Мое участие в «Сопротивлении», очень вялоё и косвенное, конечно, я делал гораздо больше, чем, скажем, Кобяков, который теперь в образе Водовозова пытается фантазию выдать за действительность. Я действовал в одиночку, ненавидел фашистов, не боялся эту ненависть высказывать, помогал, как мог, людям, находившимся в беде.
Обстоятельства помешали мне принять близкое, непосредственное участие в подпольном «Русском патриоте». Ко мне пришла Таня Покровская и на бульваре Мэн, на скамейке, мы договорились о моем участии. Я предупредил только, что совершенно не умею писать агитационных ни стихов, ни статей. Но всецело отдаю себя в их распоряжение. Но неожиданно попал в Германию. Я поддерживал связь с Сотниковым, через него устраивал для (…) фальшивые документы для Тани Платоненко, которую приютил у себя с Юрой (…), когда они сбежали из немецкого лагеря.
Всюду, где только мог, вел просоветскую пропаганду — за все это немцы сажали и расстреливали, но когда уже в «Советском Патриоте» председатель Качва, зная о моем поведении во время войны и оккупации, предложил мне оформиться в группе «Сопротивление» — получить соответствующие «документы», я заявил, что у меня для этого недостаточно оснований, т. к. «формально» я не состоял ни в одном отряде. Но по совести говоря, разве все наши сопротивленцы воевали где-нибудь? Или вели по-настоящему подпольную работу? А мое поведение в немецком лагере? Где я действительно вел советскую агитацию, поднимал дух у советских граждан, угнанных на работу, и т. д. И только чудом не попал в лапы гестапо, благодаря встрече с Грегоре.
Отношение ко мне французских товарищей по лагерю, основанное не только на глубоком доверии, но и на исключительной теплоте и уважении. И т. д.
Но все-таки я не взорвал ни одного эшелона, не убил ни одного немца и т. д. Не стал начальником партизанского отряда и т. д. Каждому свое. Но я своим удовлетворен мало.
(конверт от Ек. Павловны Пешковой — Н.Ч.).
27/I. Ответил Ек. Павл.
20.
(Вырезка из газеты «Франс-нувель», Париж. «третья неделя марксистской мысли» — Н.Ч.).

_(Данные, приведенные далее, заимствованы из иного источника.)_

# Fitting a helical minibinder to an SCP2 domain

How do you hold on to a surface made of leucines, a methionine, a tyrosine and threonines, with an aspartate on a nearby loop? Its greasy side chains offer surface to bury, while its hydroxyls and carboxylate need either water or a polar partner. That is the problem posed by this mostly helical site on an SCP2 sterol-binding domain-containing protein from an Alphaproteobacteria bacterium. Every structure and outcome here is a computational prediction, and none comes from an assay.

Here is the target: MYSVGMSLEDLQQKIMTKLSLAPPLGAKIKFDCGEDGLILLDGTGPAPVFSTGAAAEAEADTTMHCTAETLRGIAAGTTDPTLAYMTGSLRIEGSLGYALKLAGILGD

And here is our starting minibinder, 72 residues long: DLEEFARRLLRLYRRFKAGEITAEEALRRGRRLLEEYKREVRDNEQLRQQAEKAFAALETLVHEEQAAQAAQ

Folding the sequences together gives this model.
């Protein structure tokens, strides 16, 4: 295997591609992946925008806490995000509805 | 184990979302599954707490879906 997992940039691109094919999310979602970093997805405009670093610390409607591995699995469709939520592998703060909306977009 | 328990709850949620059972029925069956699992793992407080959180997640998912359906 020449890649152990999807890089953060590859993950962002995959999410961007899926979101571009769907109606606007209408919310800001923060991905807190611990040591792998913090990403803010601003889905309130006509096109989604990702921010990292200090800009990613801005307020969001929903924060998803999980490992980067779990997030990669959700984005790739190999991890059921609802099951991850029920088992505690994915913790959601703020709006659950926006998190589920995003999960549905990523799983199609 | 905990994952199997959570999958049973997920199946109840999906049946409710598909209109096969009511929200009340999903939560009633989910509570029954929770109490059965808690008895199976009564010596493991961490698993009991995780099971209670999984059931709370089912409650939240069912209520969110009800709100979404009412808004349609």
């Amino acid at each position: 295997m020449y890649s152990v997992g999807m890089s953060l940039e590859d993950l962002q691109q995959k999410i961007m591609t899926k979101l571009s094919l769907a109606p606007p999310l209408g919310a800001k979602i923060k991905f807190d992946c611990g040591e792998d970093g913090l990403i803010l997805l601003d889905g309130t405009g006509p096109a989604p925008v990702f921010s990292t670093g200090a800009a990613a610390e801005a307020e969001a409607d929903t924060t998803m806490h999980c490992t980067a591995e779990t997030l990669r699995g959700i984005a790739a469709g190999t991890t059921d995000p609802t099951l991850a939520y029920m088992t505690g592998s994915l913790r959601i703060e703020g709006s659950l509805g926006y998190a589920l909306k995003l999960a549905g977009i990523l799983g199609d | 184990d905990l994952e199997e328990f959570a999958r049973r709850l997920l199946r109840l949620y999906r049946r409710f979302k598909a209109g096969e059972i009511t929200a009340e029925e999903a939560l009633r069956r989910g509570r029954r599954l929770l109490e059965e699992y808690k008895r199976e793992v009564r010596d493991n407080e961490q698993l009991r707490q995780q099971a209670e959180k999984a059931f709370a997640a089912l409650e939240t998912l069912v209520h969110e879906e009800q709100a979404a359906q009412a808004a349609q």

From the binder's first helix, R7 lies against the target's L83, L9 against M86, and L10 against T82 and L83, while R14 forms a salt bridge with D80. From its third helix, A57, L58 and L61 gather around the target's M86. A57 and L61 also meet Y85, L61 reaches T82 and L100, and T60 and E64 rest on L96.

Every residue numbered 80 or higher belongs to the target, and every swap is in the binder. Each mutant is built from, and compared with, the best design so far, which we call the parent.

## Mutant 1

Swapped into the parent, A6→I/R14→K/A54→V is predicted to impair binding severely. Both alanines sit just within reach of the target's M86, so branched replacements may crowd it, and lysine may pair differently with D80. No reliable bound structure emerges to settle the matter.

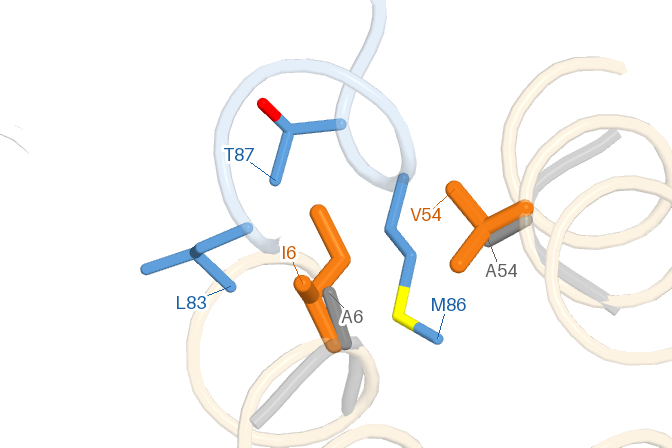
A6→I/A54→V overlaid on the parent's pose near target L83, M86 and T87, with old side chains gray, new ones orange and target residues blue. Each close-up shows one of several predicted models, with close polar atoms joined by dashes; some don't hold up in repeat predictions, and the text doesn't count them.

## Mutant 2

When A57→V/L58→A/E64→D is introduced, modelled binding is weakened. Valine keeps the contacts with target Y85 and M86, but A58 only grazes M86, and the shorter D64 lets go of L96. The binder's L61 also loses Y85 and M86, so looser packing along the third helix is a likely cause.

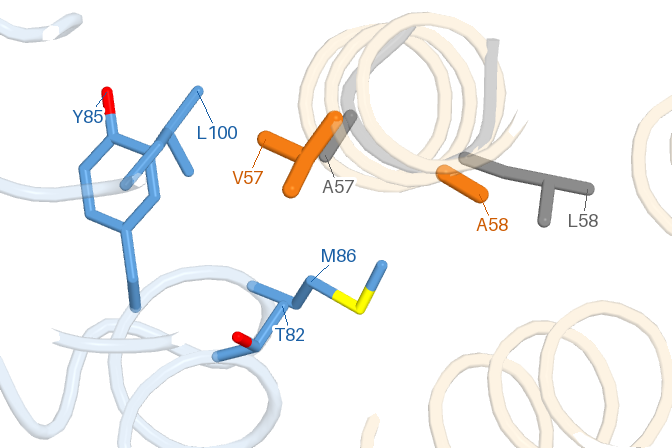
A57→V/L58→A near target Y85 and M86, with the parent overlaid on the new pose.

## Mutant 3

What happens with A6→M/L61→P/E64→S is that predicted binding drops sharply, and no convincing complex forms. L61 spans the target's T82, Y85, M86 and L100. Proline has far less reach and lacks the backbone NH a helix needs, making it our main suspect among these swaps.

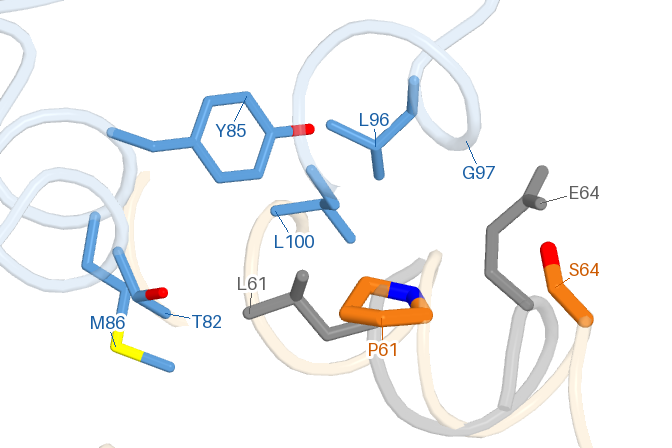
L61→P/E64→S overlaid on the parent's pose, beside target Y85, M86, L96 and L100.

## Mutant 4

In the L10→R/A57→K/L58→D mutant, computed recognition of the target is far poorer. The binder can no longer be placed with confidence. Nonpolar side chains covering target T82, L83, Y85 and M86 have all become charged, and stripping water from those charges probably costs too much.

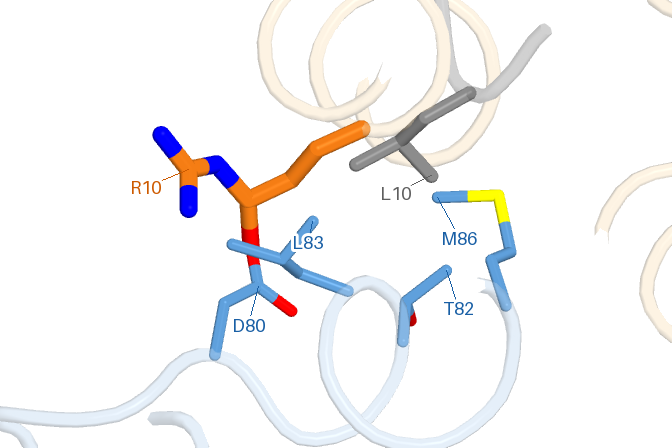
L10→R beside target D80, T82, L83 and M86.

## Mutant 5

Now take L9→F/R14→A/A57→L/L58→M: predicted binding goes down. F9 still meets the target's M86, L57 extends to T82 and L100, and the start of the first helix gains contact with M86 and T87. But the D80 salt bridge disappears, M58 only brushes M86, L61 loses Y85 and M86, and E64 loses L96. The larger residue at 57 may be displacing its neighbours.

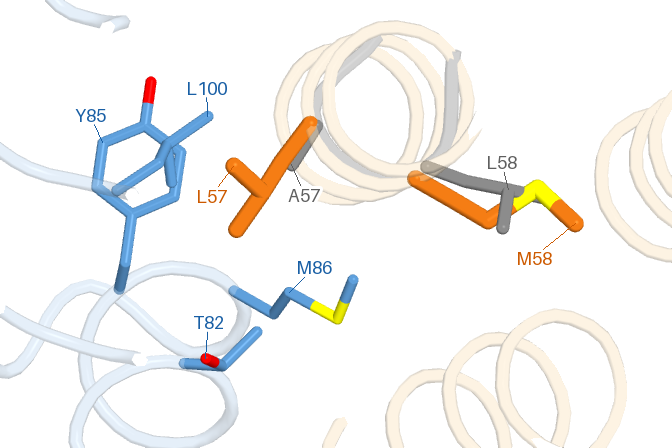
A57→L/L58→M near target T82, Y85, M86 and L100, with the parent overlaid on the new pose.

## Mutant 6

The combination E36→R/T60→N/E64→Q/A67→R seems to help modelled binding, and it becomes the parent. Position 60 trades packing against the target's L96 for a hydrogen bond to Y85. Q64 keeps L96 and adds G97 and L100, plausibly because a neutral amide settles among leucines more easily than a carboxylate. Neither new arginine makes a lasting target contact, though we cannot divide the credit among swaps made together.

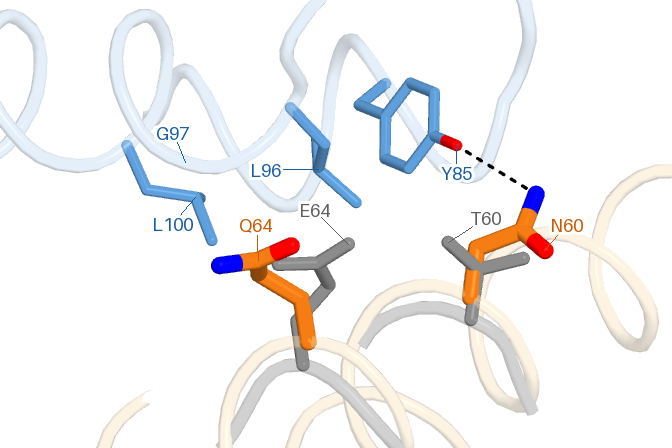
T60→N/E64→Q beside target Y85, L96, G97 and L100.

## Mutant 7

У каждого народа свое лицо, свой характер и, конечно же, свое mentalite — все это определено пройденным историческим путем и представить себе Францию без сосуществования идей, тоталитарной страной с единой официальной идеологией — немыслимо, «петенизм» пытался изнасиловать Францию, но ничего из этого не вышло. Страсти разгорелись, накалились, ожесточились, но привести страну к «общему знаменателю», конечно, не удалось. Часть нации на «анти коммунизм» клюнула, а коммунисты возглавили «сопротивление» наряду с другими партиями; объединению помогло унижение национального чувства.
С революции, и до революции (энциклопедисты, Руссо), сосуществует Франция масонская (радикалы) и клерикальная, воюют, но за горло друг друга не хватают.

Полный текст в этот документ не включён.